(Collection entries)
Start of Block

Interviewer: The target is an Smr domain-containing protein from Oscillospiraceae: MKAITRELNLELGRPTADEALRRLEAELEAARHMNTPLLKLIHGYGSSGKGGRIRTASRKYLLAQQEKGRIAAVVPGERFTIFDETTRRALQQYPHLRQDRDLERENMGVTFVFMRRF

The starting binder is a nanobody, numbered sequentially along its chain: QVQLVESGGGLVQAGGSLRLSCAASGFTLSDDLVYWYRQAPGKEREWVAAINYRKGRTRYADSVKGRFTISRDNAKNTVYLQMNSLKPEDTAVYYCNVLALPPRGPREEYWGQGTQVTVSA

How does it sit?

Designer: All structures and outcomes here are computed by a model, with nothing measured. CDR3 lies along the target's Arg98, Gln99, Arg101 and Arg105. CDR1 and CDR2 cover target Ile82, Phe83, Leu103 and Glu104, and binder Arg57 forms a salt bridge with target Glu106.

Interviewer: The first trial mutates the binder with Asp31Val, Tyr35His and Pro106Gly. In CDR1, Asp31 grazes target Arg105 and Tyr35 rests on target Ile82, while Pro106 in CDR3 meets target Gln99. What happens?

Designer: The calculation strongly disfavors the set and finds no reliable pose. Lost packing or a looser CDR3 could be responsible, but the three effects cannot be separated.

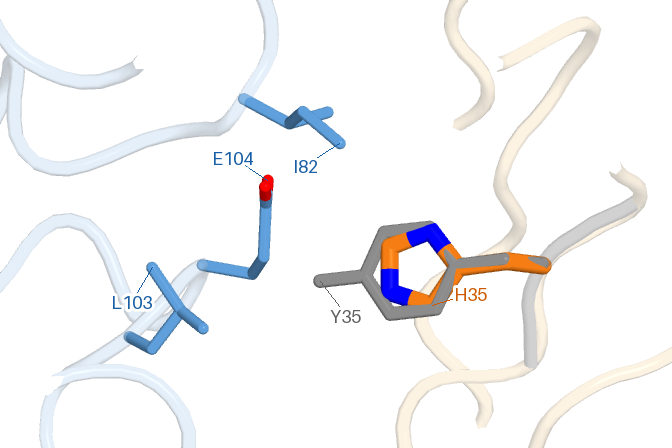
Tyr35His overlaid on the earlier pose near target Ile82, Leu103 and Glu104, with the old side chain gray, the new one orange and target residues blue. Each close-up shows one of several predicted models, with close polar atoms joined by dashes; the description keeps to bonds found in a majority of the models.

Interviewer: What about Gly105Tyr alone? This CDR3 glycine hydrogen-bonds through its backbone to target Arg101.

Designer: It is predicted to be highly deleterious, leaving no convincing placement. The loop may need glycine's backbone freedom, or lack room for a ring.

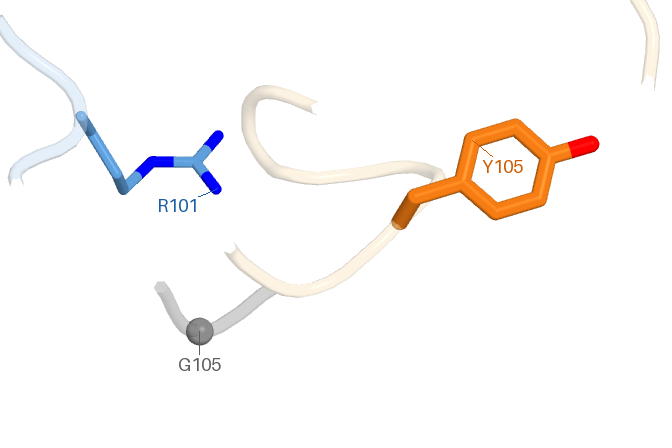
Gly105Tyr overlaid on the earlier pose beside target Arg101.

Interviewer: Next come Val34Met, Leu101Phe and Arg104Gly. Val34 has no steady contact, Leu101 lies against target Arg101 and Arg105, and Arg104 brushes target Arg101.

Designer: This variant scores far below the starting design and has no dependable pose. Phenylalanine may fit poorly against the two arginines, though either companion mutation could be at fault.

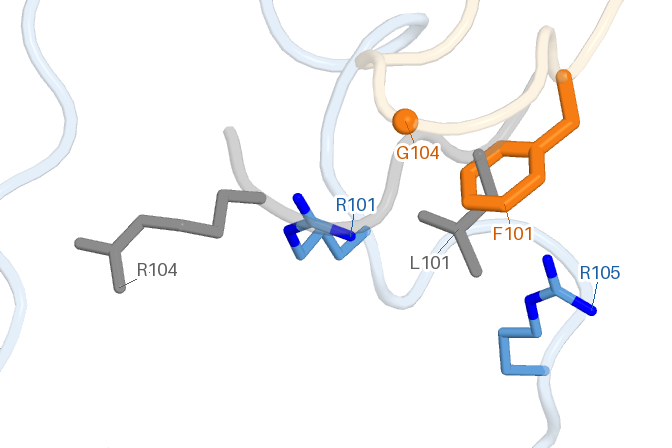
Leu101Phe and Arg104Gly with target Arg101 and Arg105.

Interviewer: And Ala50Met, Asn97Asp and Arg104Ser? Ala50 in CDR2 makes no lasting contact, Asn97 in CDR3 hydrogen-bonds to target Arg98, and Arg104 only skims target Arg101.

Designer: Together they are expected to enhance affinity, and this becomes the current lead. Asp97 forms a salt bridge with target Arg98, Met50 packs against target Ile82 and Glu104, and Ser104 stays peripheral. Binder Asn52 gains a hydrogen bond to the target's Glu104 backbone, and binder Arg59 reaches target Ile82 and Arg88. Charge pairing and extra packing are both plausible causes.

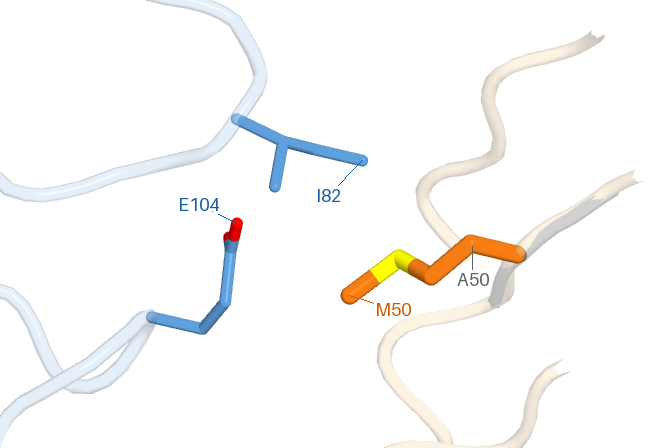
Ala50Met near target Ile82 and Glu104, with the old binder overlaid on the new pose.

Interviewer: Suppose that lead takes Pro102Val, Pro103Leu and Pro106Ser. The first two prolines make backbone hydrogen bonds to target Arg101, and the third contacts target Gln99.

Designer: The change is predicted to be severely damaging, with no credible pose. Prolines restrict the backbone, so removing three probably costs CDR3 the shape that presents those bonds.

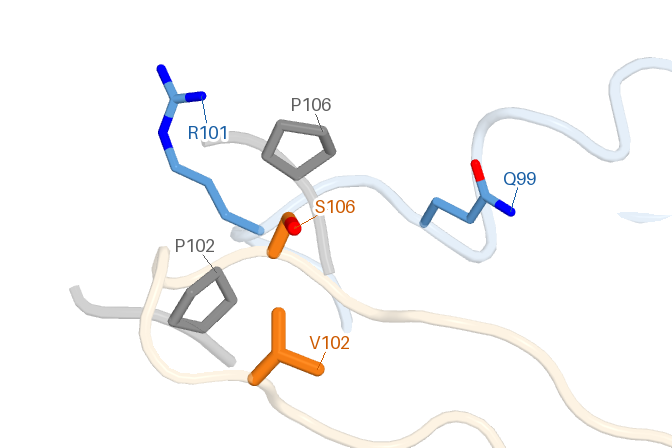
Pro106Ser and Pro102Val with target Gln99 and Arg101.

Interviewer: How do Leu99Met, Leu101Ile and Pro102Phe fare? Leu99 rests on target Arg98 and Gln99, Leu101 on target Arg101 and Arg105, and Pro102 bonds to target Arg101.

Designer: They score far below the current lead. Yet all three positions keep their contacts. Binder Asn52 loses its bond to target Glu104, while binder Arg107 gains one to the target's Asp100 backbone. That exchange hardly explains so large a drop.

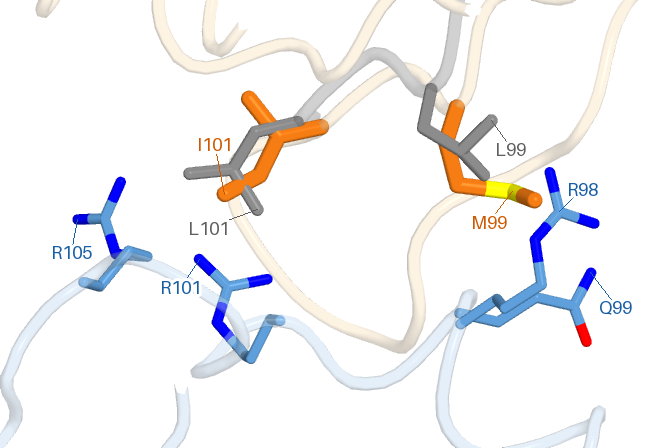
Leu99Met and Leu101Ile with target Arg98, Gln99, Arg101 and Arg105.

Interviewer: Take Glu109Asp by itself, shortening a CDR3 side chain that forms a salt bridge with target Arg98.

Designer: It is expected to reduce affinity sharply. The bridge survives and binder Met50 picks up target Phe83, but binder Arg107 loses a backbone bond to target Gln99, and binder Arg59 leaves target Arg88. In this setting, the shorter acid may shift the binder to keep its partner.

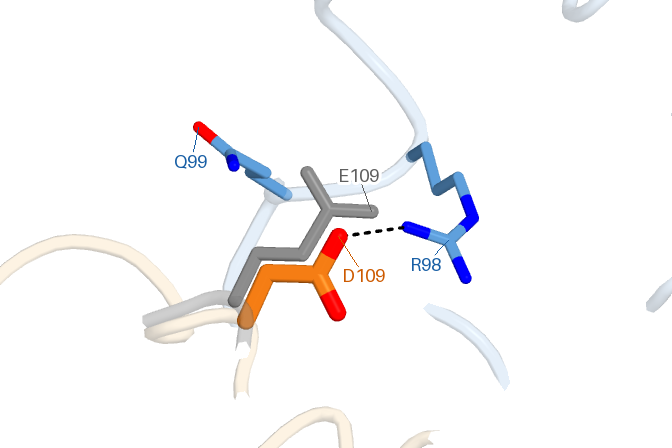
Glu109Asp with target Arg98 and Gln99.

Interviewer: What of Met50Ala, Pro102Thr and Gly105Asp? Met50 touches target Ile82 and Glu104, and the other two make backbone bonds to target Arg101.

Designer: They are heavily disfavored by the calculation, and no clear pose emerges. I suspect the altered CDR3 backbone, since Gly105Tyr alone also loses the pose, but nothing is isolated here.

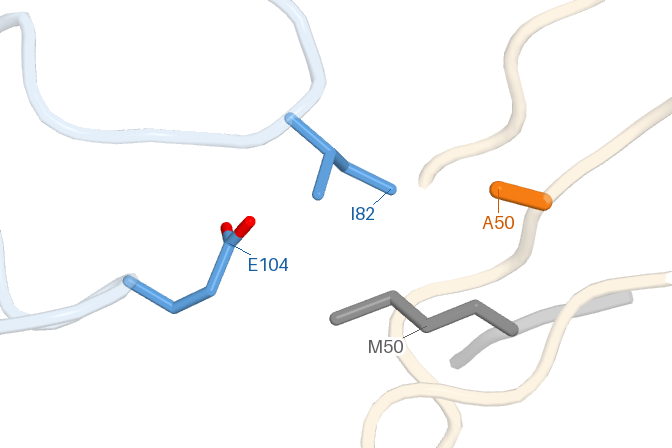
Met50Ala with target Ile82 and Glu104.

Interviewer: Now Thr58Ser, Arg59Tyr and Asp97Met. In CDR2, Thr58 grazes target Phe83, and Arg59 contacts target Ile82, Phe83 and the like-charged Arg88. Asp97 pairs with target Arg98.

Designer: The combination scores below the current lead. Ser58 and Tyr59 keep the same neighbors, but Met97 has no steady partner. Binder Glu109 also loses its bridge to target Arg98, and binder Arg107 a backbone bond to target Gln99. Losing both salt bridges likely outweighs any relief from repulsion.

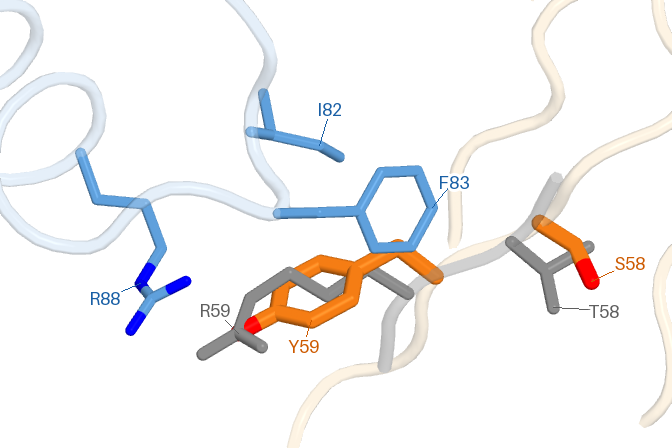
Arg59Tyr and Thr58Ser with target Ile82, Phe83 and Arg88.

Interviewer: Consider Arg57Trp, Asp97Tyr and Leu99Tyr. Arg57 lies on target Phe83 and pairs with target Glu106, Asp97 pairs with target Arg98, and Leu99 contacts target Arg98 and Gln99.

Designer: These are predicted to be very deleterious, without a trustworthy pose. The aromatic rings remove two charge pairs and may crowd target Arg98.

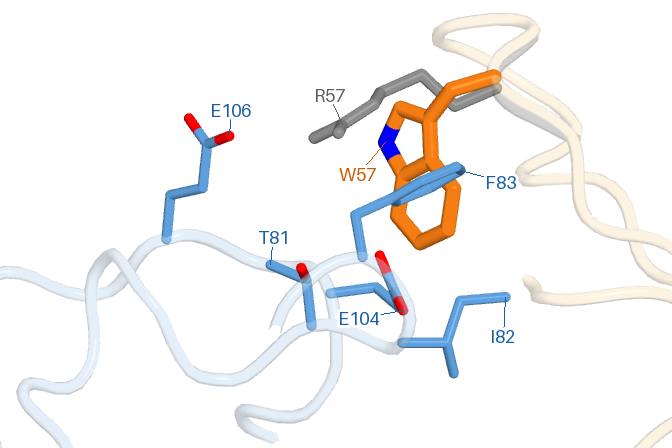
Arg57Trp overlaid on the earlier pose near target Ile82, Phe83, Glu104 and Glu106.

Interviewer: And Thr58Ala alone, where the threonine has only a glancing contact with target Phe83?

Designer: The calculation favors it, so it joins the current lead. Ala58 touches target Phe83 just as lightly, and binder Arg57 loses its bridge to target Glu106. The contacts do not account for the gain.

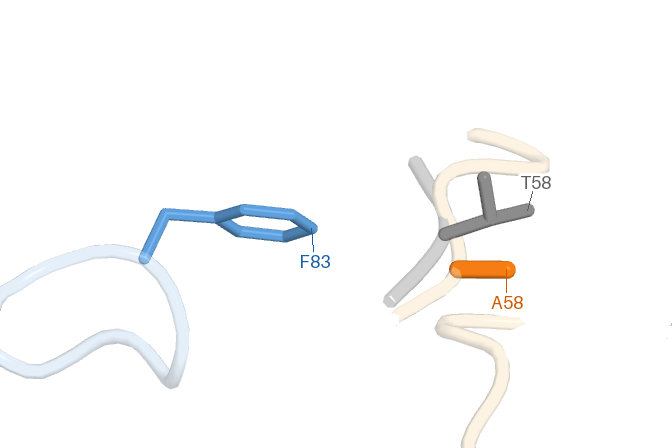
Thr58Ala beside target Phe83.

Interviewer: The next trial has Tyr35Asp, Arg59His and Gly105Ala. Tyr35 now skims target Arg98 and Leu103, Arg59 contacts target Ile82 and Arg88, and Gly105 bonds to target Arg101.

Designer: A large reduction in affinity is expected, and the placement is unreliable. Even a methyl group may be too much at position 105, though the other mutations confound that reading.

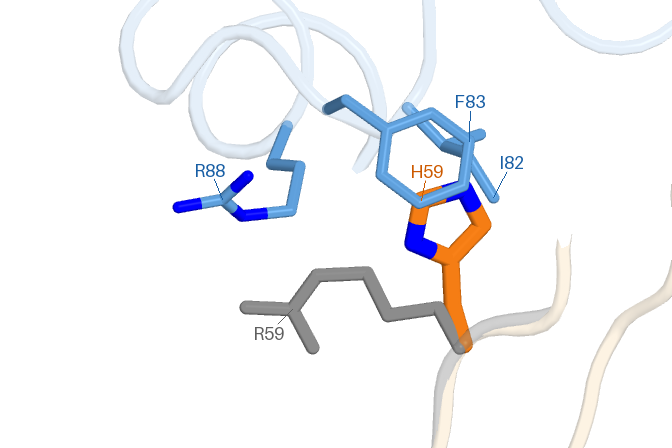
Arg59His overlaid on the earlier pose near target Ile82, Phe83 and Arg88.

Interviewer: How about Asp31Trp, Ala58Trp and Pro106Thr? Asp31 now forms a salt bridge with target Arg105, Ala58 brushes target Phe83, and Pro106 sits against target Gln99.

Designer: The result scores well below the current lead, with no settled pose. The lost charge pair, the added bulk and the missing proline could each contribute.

End of Block

Assignment:
Find the line with "How does it sit?" and the line with "Interviewer: And Ala50Met, Asn97Asp" in the records above. Copy both and all lines between them exactly, without pictures.

Solution to this exercise:
How does it sit?

Designer: All structures and outcomes here are computed by a model, with nothing measured. CDR3 lies along the target's Arg98, Gln99, Arg101 and Arg105. CDR1 and CDR2 cover target Ile82, Phe83, Leu103 and Glu104, and binder Arg57 forms a salt bridge with target Glu106.

Interviewer: The first trial mutates the binder with Asp31Val, Tyr35His and Pro106Gly. In CDR1, Asp31 grazes target Arg105 and Tyr35 rests on target Ile82, while Pro106 in CDR3 meets target Gln99. What happens?

Designer: The calculation strongly disfavors the set and finds no reliable pose. Lost packing or a looser CDR3 could be responsible, but the three effects cannot be separated.

Tyr35His overlaid on the earlier pose near target Ile82, Leu103 and Glu104, with the old side chain gray, the new one orange and target residues blue. Each close-up shows one of several predicted models, with close polar atoms joined by dashes; the description keeps to bonds found in a majority of the models.

Interviewer: What about Gly105Tyr alone? This CDR3 glycine hydrogen-bonds through its backbone to target Arg101.

Designer: It is predicted to be highly deleterious, leaving no convincing placement. The loop may need glycine's backbone freedom, or lack room for a ring.

Gly105Tyr overlaid on the earlier pose beside target Arg101.

Interviewer: Next come Val34Met, Leu101Phe and Arg104Gly. Val34 has no steady contact, Leu101 lies against target Arg101 and Arg105, and Arg104 brushes target Arg101.

Designer: This variant scores far below the starting design and has no dependable pose. Phenylalanine may fit poorly against the two arginines, though either companion mutation could be at fault.

Leu101Phe and Arg104Gly with target Arg101 and Arg105.

Interviewer: And Ala50Met, Asn97Asp and Arg104Ser? Ala50 in CDR2 makes no lasting contact, Asn97 in CDR3 hydrogen-bonds to target Arg98, and Arg104 only skims target Arg101.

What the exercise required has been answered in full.